Caitlin Henry is the vocalist and frontwoman of Eat Your Heart Out. The Sydney based pop punks seem to have hit their stride in conjunction with the release of Mind Games EP via Fearless Records. They’ve just come off a tour of Australia with (label mates) Movements and Ambleside, and will very soon embark on their first US run alongside Real Friends, Boston Manor, and Grayscale. We asked Caitlin what inspired her to pursue music.
Surrounded by music from childhood, Caitlin was very familiar with classic bands like Fleetwood Mac and Creedence Clearwater Revival. Around twelve years old is when she began to find her own musical tastes, appreciating the more alternative end of pop music; namely The Veronicas, Avril Lavigne, and Fall Out Boy. With a virtual air of fascination, Caitlin adds “It was when I saw Paramore’s live DVD that I was truly hooked on alternative.”
Seeing Paramore’s vocalist Hayley Williams going for it via the Final Riot DVD, Caitlin says she realised that “girls could rock out”, and she decided then and there that she wanted to become a rock musician. “Before I saw the DVD, I’d only really heard rock music with men at the front, so I think I was just really blown away that girls could really rock out like that.”
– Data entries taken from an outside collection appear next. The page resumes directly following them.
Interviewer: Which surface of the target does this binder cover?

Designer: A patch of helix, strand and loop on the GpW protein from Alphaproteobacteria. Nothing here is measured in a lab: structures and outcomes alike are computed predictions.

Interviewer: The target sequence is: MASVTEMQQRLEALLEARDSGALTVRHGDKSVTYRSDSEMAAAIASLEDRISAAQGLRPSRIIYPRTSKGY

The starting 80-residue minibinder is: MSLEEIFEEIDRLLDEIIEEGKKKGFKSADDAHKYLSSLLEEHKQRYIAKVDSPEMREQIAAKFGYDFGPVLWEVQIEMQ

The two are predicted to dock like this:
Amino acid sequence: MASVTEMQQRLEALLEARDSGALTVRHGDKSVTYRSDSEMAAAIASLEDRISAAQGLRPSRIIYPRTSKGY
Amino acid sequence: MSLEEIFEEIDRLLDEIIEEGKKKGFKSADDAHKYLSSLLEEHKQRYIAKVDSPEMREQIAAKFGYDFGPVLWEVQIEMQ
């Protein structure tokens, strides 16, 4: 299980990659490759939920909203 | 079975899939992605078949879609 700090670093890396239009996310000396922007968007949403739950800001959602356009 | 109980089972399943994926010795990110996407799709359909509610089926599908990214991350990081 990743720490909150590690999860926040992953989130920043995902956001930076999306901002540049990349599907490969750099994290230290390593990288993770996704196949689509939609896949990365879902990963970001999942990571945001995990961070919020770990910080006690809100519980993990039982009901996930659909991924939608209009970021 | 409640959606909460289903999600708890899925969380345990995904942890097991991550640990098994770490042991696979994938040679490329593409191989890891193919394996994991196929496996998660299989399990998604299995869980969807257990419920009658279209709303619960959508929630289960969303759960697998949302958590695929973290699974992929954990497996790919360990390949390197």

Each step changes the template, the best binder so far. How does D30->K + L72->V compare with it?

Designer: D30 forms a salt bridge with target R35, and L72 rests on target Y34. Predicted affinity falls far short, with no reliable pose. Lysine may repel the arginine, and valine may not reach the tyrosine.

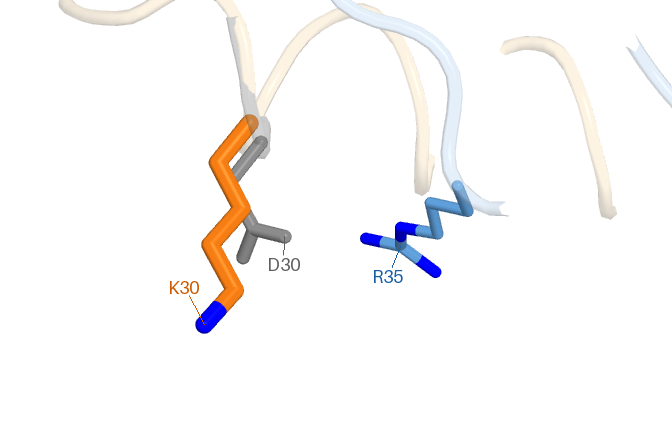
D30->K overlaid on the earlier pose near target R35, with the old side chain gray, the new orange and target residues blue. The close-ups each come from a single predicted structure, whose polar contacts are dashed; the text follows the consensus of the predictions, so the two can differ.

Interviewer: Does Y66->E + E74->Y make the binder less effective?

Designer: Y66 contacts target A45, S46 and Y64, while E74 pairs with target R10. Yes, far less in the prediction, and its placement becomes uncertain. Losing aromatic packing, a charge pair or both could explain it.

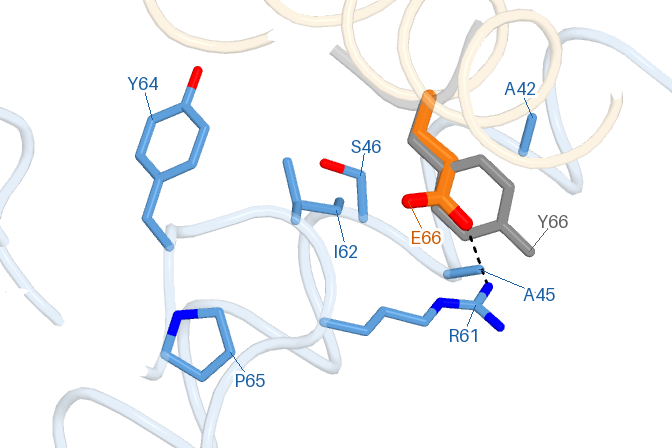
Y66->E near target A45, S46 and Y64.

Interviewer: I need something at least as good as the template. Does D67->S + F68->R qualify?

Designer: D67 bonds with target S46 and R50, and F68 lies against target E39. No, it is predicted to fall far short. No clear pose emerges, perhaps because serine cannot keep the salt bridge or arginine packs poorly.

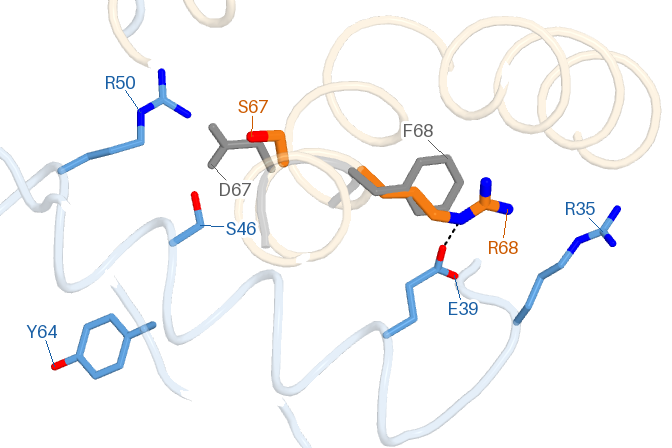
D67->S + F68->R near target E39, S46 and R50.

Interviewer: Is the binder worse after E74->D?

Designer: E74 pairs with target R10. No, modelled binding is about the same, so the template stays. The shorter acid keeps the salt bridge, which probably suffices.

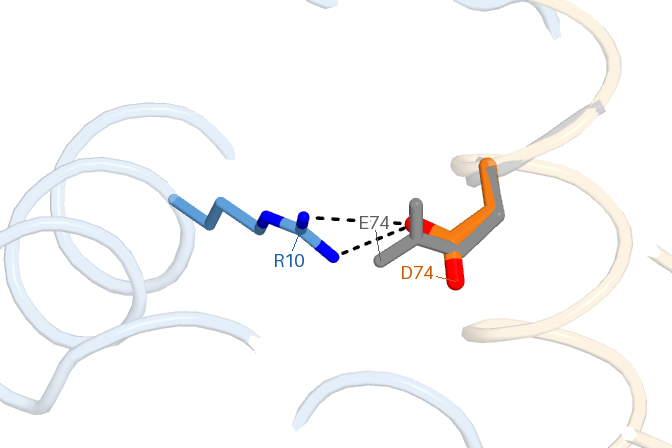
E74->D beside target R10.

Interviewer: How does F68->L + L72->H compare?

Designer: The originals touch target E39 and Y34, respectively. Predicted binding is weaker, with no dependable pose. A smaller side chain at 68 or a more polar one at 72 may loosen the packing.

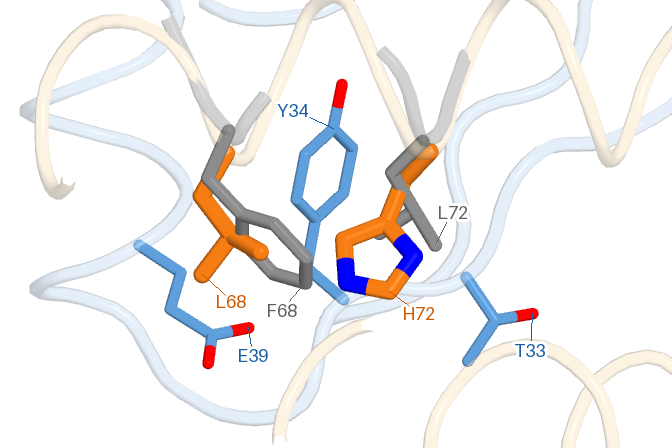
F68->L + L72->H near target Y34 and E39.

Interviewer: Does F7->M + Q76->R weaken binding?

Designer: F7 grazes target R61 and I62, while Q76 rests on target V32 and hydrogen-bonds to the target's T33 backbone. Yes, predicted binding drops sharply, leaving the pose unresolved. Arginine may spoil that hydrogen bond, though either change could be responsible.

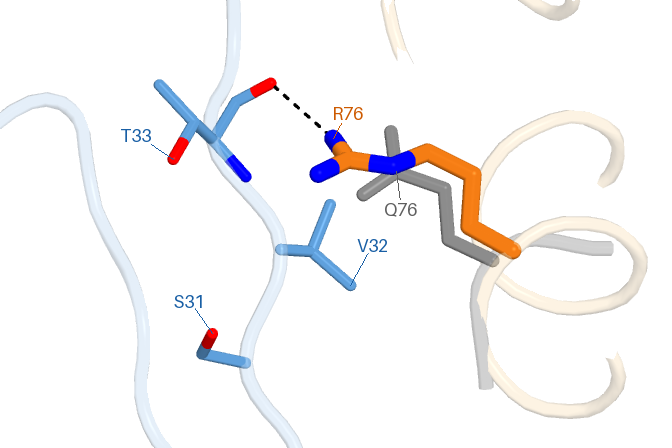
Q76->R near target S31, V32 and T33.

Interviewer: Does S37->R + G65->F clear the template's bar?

While this realisation was sparked courtesy of Paramore, Caitlin doesn’t feel that the music she creates with Eat Your Heart Out is directly influenced by the Nashville band. Though she feels that her technique as a vocalist is in part due to Hayley Williams’ singing. “It definitely inspired me when we first started to try and be a better vocalist and push my voice outside the realm of straight up pop.”
Seeing Eat Your Heart Out in person is an experience of real connection and enthusiasm for the music. The band keep energy high throughout their set and Caitlin’s stage presence is one of free movement and bounciness. She gives a nod to Paramore when it comes to live shows too, saying “I think a band like Paramore show that you can put on an incredible show without the use of big gimmicks or heavy use of backing tracks, which is something we really push for in a live setting.”
When asked about a Paramore release that most inspired her, Caitlin refers to the 2009 release brand new eyes, saying “it’s just an incredible album all around, lyrics and musicianship are on point the whole way through.”